Interestingly, PI3K mutations didn’t just effect the ability to fight infections. Eighteen also had inflammatory/autoimmune diseases, most commonly autoimmune cytopenias. Seventeen had nodular mucosal lymphoid hyperplasia and seven developed lymphoma. Since PI3K3D is associated with the central nervous system, there was also noted to be a high rate of neurodevelopmental morbidity, ranging from speech delays to global developmental delay.
This study provides a description of APDS, a newly recognized form of immunodeficiency. It can present in so many different ways, so physicians should keep an eye out in patients who have recurrent infections, especially those involving the respiratory tract or those due to herpes viruses. Treatment with hematopoietic stem cell transplant may be curative, and clinical trials for selective PI3Kδ inhibitors are currently underway.
Factors influencing the infant gut microbiome at age 3-6 months: Findings from the ethnically diverse Vitamin D Antenatal Asthma Reduction Trial (VDAART)
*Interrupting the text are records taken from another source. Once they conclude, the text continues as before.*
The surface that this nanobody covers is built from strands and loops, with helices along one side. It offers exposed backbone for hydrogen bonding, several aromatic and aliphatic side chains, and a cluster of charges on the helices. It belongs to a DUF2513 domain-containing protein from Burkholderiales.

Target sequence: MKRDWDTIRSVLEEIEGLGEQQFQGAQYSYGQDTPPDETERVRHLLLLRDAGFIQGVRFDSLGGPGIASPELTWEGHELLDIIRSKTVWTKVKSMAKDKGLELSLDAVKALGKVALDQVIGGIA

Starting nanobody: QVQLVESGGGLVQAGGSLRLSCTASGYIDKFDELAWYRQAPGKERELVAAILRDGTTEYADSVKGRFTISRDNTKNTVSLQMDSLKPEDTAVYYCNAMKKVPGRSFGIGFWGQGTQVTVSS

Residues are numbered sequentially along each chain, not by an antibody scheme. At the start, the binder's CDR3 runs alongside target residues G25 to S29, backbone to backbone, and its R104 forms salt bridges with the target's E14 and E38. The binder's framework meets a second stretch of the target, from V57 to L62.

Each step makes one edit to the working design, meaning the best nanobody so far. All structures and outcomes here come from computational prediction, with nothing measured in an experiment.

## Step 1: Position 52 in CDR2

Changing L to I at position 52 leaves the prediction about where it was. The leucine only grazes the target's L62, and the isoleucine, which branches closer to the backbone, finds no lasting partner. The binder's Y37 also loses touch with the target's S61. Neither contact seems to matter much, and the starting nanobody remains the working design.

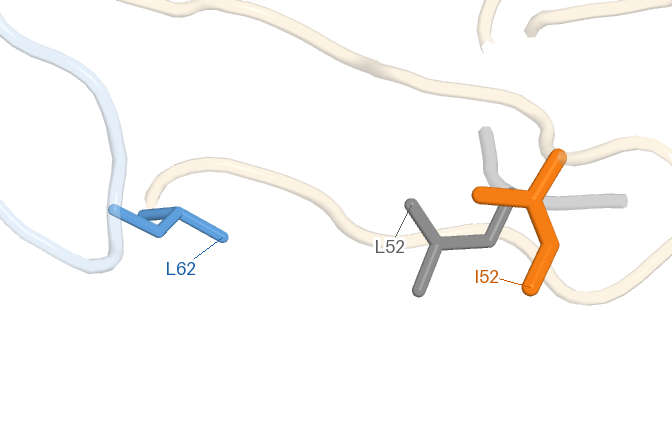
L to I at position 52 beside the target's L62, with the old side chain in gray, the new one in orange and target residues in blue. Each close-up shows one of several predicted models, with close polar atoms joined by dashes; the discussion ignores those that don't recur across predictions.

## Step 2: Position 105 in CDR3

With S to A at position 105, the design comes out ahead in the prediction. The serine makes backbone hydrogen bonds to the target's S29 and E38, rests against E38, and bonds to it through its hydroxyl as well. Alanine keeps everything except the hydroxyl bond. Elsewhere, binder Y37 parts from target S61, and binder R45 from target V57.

In the gut, there are millions of bacteria and other micro-organisms, collectively called the gut microbiome. Microbes in the gut are known to be important modulators of the developing immune system. In this month’s issue of JACI, Sordillo and colleagues look at predictors of the gut microbiome in infancy (J Allergy Clin Immunol 2017; 139(2): 482-491). Microbes present in this early life window may ultimately affect the risk of allergic disease later in childhood.
They looked at stool samples in over 300 infants born to mothers in the Vitamin D Antenatal Asthma Reduction Trial (VDAART), a trial in which pregnant women took vitamin D to see how it would impact their children’s health. In the stool, they looked at the bacterial genes to see what bacteria were present.
They found that race, mode of delivery, and formula-feeding are associated with different composition of gut bacteria. Black race and caesarean section were independent predictors of having lower levels of Bacteroides. This is important because lower Bacteroides abundance has already been associated with immune changes predisposing to asthma and allergic disease. In addition, formula feeding was linked to higher levels of Clostridia. Previous studies have suggested a link between Clostridia and development of atopic dermatitis, wheezing and allergic sensitization.
This study points out that factors with the potential to increase allergic disease risk are also associated with alterations in the infant gut microbiome, but there are still a lot of unanswered questions. Do these factors (race, mode of delivery, formula feeding) act via changes in the infant gut microbiome to increase allergic disease risk? Do these changes in the gut microbiome persist through childhood? Can breastfeeding change the microbiome and reduce the risk of allergic disease? Finally, can we figure out which species and subspecies are most closely associated with these risks? Further research is needed, but this study provides a meaningful step towards providing answers.